Asymptotically Optimal Threshold Policies for Appointment Scheduling and Stochastic Knapsacks.

Abstract : We study an appointment scheduling (AS) problem where a finite pool of jobs must be scheduled at a single server queue over a finite fixed time horizon. Jobs once scheduled may not show up (or ‘no show’) with fixed probability, and will take a random amount of time in the server. The AS problem seeks an arrangement of the jobs over the finite horizon such that the cumulative wait times of jobs that turn up are balanced against overage costs.  In general, the AS integer program is quite hard to solve, and we seek non-adaptive optimal threshold policies that can be easily implemented. In this work, we prove by construction the existence of an asymptotically optimal sequence of heuristic policies as the number of jobs/items increases to infinity, both in a fluid and diffusion scale. In fact, our policy shows that asymptotically it is optimal to keep the system in heavy-traffic.

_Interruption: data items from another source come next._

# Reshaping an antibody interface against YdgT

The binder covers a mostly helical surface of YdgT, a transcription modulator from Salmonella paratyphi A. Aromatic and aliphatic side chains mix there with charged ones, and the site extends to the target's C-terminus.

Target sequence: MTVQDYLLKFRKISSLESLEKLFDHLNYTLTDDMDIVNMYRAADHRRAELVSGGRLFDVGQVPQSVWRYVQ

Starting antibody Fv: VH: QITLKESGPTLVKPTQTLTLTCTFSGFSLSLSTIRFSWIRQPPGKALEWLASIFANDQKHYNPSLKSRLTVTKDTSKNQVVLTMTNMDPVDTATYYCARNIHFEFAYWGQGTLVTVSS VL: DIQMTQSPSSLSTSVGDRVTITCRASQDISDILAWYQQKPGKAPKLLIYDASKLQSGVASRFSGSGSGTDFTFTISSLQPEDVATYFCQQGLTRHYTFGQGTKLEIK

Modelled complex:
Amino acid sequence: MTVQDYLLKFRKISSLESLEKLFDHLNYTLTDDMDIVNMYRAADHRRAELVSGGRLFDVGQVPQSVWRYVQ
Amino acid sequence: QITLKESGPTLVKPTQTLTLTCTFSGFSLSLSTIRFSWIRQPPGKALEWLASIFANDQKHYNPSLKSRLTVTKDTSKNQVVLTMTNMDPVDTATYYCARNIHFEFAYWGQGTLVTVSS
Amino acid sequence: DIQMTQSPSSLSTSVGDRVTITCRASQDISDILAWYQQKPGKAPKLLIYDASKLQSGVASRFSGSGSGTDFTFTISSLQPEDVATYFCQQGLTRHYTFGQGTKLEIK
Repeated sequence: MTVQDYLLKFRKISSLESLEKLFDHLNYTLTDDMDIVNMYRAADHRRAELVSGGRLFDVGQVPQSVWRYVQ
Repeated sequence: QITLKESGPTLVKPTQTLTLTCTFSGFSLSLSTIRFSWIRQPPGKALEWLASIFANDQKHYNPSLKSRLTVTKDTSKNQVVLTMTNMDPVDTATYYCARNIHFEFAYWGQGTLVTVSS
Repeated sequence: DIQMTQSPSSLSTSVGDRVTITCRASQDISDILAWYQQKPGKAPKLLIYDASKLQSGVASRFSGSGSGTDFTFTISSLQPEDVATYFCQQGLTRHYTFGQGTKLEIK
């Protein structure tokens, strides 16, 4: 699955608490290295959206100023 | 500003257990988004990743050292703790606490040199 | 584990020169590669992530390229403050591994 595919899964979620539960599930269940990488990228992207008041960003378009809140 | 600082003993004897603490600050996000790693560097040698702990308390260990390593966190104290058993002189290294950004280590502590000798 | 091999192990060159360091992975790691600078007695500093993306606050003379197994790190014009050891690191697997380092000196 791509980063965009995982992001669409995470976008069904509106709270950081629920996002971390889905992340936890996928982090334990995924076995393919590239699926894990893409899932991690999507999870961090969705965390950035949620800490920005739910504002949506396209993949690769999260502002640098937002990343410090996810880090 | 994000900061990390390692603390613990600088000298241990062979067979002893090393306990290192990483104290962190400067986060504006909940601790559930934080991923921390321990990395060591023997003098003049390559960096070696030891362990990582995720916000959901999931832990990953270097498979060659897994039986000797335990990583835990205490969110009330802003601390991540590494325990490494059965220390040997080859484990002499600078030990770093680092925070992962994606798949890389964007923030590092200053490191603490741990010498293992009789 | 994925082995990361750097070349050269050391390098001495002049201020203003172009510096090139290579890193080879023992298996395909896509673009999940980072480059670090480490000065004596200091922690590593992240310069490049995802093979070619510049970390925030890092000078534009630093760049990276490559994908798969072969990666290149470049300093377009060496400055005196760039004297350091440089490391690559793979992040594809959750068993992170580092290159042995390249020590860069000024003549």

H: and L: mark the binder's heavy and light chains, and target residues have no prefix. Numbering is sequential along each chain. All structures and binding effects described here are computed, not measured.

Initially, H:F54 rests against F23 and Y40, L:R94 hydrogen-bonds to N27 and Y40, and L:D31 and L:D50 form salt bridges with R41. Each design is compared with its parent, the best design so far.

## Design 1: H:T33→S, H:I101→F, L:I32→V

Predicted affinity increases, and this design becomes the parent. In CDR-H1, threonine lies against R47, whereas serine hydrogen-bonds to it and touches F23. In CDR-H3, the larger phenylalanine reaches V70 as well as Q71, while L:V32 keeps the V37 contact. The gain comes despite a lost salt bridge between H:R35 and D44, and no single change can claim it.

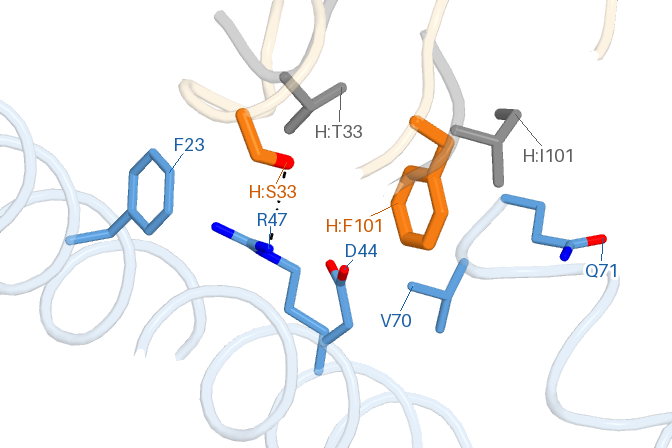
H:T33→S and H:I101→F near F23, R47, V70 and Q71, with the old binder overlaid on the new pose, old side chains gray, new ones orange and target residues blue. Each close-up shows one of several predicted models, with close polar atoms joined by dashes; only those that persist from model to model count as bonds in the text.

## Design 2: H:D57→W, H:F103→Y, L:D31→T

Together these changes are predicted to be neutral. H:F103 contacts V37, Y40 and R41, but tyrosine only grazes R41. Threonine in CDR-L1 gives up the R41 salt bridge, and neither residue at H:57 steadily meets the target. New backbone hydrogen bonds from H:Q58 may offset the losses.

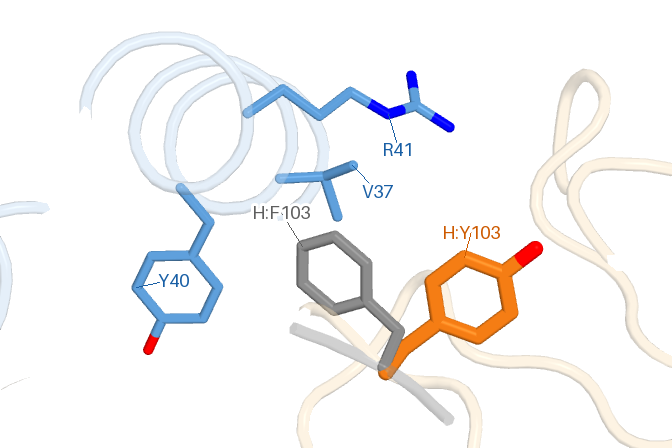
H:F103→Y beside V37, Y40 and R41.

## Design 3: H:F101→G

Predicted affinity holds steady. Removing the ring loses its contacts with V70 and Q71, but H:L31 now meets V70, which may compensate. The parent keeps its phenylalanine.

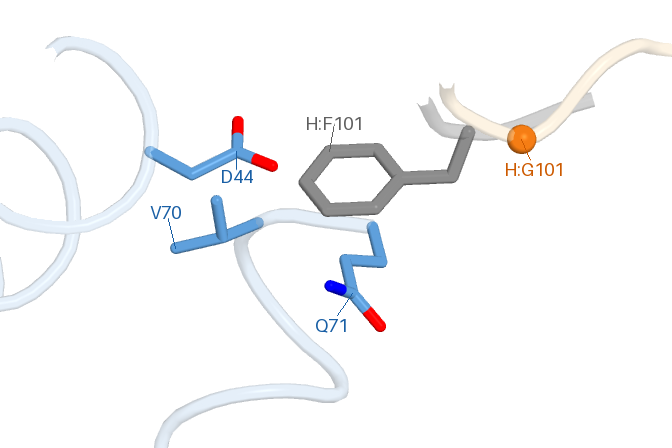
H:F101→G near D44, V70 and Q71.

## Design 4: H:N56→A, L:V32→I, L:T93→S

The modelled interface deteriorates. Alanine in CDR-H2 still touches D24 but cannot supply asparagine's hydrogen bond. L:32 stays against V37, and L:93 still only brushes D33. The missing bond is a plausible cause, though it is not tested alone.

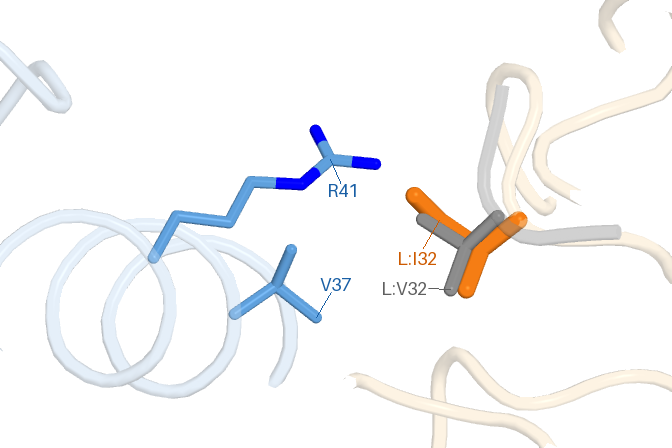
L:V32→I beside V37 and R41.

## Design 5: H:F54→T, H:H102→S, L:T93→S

We also quantify the ’stochasticity gap’ of using the heuristic policies against the best offline/oracle policy where all the stochasticity is unveiled ahead of time. We also demonstrate an equivalence between the AS problem and dynamic and stochastic knapsack problems (KP). In the latter, items of random sizes are presented (one after another) over a finite time horizon to a decision-maker who seeks to pack a fixed capacity ‘knapsack’ with a minimal number of items while maximizing a cumulative reward. This is joint work with Mor Armony (NYU) and Rami Atar (Technion).